Earlier this year, after reading the book, West Midlands Police Chief Constable Chris Sims claimed he felt compelled to question Mr Conway about his knowledge of the Birmingham attack – which saw two IRA bombs rip apart The Tavern in The Town and The Mulberry Bush pubs on November 21, 1974.

A total of 21 people were killed and a further 181 people were injured in the attacks.

In 1975 Birmingham-based Irishmen Hugh Callaghan, Patrick Joseph Hill, Gerard Hunter, Richard McIlkenny, William Power and John Walker were wrongly convicted of and sentenced to life imprisonment for the attacks – serving 16 years before their release in 1991.

They were later awarded compensation ranging from £840,000 to £1.2 million.

While stating that nothing in the book offered “compelling new evidence” in which to reopen the Birmingham bombings case, last month Chief Con Sims confirmed he was “making steps to speak to the author, who is not resident in this country” and revealed that a “complex process” had to be undertaken in order to put their questions to Mr Conway in Dublin.
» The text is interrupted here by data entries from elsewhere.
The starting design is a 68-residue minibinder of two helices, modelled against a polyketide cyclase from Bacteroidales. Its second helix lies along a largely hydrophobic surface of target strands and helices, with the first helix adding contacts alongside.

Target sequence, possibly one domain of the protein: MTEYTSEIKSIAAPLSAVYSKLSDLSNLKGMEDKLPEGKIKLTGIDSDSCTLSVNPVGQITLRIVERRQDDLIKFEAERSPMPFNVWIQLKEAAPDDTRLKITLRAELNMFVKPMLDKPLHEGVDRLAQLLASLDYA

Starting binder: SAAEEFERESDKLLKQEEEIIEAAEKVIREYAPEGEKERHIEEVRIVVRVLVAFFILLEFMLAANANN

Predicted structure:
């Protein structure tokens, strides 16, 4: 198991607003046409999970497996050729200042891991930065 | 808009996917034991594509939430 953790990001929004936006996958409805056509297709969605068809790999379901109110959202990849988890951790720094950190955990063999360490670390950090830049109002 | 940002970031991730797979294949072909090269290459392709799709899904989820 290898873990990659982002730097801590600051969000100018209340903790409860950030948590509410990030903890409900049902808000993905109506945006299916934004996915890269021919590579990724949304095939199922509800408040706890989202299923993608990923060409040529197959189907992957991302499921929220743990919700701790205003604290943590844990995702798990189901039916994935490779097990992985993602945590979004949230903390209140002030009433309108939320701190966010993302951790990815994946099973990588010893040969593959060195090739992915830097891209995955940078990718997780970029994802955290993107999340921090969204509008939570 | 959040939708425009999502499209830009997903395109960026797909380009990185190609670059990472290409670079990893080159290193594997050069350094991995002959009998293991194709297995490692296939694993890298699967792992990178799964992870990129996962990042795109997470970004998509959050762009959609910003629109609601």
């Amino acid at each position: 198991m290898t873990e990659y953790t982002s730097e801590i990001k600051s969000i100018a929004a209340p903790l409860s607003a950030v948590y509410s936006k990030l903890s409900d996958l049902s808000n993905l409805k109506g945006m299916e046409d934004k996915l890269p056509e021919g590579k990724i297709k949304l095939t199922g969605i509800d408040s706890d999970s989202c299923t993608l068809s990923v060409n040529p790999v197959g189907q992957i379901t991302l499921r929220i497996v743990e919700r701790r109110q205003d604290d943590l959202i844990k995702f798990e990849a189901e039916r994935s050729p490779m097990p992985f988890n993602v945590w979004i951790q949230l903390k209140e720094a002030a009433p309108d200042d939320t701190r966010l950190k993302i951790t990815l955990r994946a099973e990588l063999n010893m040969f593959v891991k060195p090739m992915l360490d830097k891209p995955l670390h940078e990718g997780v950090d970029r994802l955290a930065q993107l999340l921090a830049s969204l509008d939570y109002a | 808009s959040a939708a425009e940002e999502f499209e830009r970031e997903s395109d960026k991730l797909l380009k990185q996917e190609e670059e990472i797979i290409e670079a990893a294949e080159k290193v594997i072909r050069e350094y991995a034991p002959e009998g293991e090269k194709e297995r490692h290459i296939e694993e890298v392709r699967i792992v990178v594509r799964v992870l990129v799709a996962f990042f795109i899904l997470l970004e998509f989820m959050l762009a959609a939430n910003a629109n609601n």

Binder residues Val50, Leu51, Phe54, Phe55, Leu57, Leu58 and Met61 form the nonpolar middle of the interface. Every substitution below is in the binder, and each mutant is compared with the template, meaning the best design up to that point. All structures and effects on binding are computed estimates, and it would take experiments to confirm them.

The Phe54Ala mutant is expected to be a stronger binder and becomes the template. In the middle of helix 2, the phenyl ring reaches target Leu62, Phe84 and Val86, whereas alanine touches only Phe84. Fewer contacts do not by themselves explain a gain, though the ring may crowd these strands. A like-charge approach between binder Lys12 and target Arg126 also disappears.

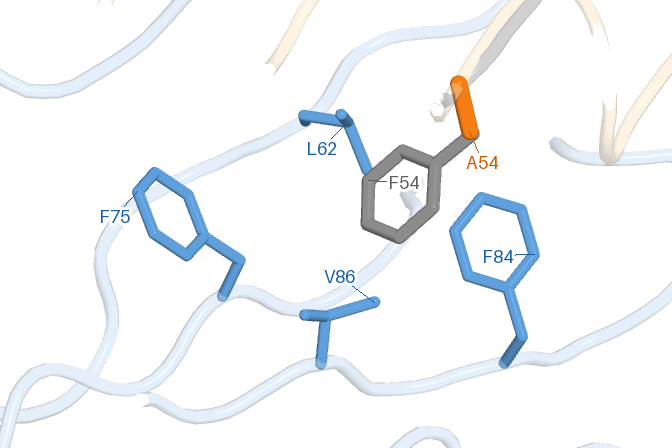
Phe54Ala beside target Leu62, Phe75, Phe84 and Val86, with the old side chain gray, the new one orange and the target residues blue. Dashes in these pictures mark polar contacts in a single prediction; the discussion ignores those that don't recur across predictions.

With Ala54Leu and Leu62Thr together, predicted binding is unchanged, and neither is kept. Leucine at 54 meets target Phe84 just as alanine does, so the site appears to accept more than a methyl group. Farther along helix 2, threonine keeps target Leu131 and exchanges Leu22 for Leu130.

In his book the author claims he was “appalled and personally ashamed of the bombings, which went against everything we claimed to stand for”.

He further details how he travelled with the late Dave Connell, then Chairman of the IRA Council, to a meeting held with leaders of the IRA movement in England to discuss the atrocity, although he did not attend the meeting.

He claims it was while there that O’Connell told him the Birmingham deaths were unintended, explaining: “The indications were that the [Birmingham] casualties were the result of yet another failure in the warning system, a succession of phone boxes from which the warning might have been relayed having proved to be inoperable.”Southside Provisional book by IRA man Kieran Conway-n

While West Midlands Police continue to investigate what route they can take in order to interview Mr Conway about his claims, justice campaigners in Birmingham have called for more immediate action.

Justice4The21 spokeswoman Julie Hambleton, who lost her sister Maxine in the IRA attacks, said: “We welcome the fact that the police are apparently trying to interview Kieran Conway following the claims he made in his recent book - although it has taken them months to come to this decision.

Her sister Jayne added: “As far as I am concerned, West Midlands Police continue to ignore their responsibility to bring the murderers of 21 innocent people to justice - and I think the vast majority of people believe this too.”

Mr Conway, who left the IRA in 1993, now works as a solicitor in Dublin specialising in criminal law.